Connie Francis singles chronology
| "Capatosta Sweet" (1961) | "Roman Guitar (Chitarra romana)" (1961) | "Un volo di gabbiani" (1961) |

= Chitarra romana =

1934 Italian song

"Chitarra romana" (lit. "Roman Guitar") is a 1934 Italian folk song composed by Bruno Cherubini (the brother of Bixio Cherubini) and Eldo Di Lazzaro.

== Background ==
First published as sheet music in 1934, the song was first recorded in 1935 by Carlo Buti.
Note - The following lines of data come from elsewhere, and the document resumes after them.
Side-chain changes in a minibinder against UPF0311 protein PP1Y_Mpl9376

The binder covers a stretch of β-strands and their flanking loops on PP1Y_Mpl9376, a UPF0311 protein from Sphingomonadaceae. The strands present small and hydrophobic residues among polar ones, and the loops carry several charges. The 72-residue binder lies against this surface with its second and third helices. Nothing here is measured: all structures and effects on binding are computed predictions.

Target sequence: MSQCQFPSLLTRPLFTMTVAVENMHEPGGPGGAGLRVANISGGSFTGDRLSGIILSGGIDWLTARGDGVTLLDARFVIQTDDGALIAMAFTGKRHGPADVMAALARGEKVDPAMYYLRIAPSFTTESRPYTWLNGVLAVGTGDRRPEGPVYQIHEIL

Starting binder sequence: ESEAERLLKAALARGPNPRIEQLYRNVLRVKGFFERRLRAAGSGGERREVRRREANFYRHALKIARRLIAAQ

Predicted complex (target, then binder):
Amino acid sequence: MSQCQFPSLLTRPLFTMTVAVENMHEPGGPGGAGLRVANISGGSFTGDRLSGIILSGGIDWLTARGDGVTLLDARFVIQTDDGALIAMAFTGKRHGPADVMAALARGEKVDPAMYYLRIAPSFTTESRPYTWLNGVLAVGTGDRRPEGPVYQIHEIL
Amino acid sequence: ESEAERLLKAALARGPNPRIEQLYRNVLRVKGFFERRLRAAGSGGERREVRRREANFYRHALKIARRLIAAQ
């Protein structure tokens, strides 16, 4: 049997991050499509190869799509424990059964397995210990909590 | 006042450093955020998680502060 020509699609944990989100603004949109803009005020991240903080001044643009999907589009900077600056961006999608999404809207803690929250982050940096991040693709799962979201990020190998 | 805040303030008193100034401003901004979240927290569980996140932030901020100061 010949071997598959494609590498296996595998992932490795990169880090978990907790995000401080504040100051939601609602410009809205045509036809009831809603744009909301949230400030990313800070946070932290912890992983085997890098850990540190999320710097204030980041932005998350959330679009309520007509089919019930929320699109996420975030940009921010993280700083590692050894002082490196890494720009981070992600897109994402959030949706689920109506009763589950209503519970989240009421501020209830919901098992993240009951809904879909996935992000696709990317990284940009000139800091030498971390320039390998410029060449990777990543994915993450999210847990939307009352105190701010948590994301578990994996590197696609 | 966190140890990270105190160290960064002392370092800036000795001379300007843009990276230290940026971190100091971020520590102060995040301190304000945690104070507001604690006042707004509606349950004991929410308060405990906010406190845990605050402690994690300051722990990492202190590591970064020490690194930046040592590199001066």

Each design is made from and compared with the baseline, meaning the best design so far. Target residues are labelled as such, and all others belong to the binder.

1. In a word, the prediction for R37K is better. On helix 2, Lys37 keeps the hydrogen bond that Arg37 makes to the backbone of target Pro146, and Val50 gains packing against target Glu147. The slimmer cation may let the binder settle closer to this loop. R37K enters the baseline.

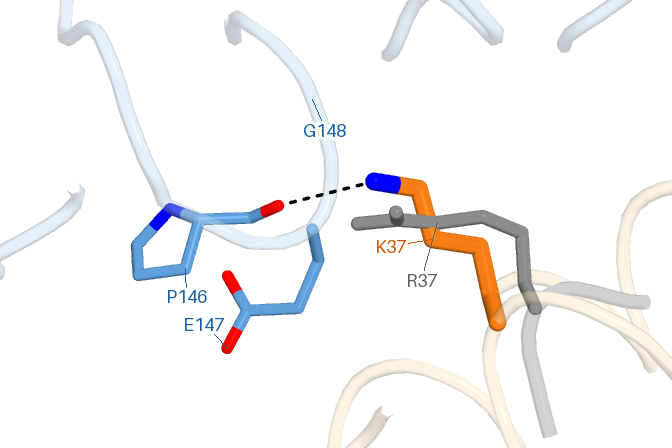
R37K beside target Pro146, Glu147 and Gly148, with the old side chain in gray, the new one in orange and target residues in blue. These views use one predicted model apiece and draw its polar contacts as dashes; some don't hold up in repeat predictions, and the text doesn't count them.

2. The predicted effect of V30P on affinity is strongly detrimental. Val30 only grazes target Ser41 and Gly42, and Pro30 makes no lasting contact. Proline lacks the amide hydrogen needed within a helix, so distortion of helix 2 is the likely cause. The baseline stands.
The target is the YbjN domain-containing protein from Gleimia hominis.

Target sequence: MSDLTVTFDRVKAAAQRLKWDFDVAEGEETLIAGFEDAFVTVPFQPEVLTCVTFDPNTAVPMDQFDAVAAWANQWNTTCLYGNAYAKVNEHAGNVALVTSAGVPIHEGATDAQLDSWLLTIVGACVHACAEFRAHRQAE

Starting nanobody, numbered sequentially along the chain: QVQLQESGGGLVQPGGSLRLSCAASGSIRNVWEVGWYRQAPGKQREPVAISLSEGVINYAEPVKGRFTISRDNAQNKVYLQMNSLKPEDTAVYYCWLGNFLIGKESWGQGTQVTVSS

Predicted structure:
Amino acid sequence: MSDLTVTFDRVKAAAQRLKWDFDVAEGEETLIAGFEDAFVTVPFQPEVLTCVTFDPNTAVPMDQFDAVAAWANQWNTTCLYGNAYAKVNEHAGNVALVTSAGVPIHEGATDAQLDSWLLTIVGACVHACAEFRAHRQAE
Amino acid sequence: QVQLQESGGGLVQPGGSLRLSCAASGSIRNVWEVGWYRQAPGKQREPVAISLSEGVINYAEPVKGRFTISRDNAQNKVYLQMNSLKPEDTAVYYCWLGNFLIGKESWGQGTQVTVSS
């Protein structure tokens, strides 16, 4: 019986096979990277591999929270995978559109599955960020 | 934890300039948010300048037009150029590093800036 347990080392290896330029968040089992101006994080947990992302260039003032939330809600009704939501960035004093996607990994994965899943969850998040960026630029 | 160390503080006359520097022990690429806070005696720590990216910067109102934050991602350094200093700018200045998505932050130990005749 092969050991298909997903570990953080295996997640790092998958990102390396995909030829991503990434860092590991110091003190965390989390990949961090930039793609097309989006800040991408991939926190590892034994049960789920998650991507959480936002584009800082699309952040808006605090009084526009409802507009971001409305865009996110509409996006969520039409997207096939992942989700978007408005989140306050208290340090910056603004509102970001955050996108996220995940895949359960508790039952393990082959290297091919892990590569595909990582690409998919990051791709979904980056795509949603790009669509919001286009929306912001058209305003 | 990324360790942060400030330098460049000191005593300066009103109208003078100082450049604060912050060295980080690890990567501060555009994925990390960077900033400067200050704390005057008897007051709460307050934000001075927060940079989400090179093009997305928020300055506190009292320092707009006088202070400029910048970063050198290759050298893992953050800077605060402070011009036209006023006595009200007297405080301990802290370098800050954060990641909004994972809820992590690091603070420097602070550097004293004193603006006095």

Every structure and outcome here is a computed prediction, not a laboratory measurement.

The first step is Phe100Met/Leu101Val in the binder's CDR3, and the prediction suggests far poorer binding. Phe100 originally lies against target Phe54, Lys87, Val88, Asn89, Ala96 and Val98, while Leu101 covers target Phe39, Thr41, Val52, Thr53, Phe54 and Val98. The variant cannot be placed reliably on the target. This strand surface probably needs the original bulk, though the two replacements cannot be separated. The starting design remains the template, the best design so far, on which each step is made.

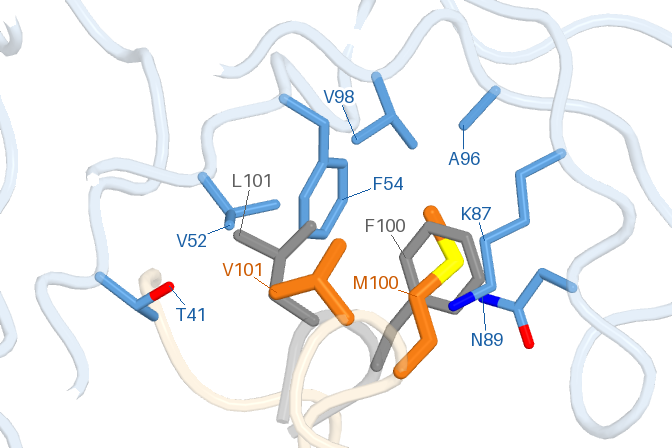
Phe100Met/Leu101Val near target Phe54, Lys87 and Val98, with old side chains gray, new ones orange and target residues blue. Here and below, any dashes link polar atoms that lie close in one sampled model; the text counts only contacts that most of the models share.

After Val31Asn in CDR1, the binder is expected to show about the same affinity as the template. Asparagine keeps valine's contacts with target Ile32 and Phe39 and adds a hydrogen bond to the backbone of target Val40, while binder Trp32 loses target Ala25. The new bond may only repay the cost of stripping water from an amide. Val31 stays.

The song is part of a 1930s trend which in deference to the fascist rhetoric of the time tended to magnify the image and history of Rome. The song mixes lyrical and folk components, and echoes some elements of the 1926 successful song "Barcarolo romano".

== Cover versions ==
The song was later covered by numerous artists, including Luciano Pavarotti, Claudio Villa, Giuseppe Di Stefano, José Carreras, Sergio Franchi, Plácido Domingo, Jerry Vale, Alfio, Lou Monte, Alfie Boe, Joni James, Bobby Solo, Rosanna Fratello, Bob Benny, Eino Grön, Reijo Taipale, Kari Tapio, Tino Rossi, Gabriella Ferri, Lando Fiorini. The song was sampled in 2000 by American rapper Amil in the song "Heard It All" and in 2002 by British rapper Ms. Dynamite in the song "It Takes More".
== Connie Francis version ==

Connie Francis, an American-Italian herself, recorded 2 Italian albums by 1961, Connie Francis Sings Italian Favorites and More Italian Favorites, both of which were really successful, reaching No. 4 and No. 9 on the charts respectively. In 1961 she released a single from the latter album, "Roman Guitar" with the B-side "Aiutami a piangere". Both songs reached No. 3 in Italy, and to this day it was her most successful Italian release. After it she had a string of more well charting songs.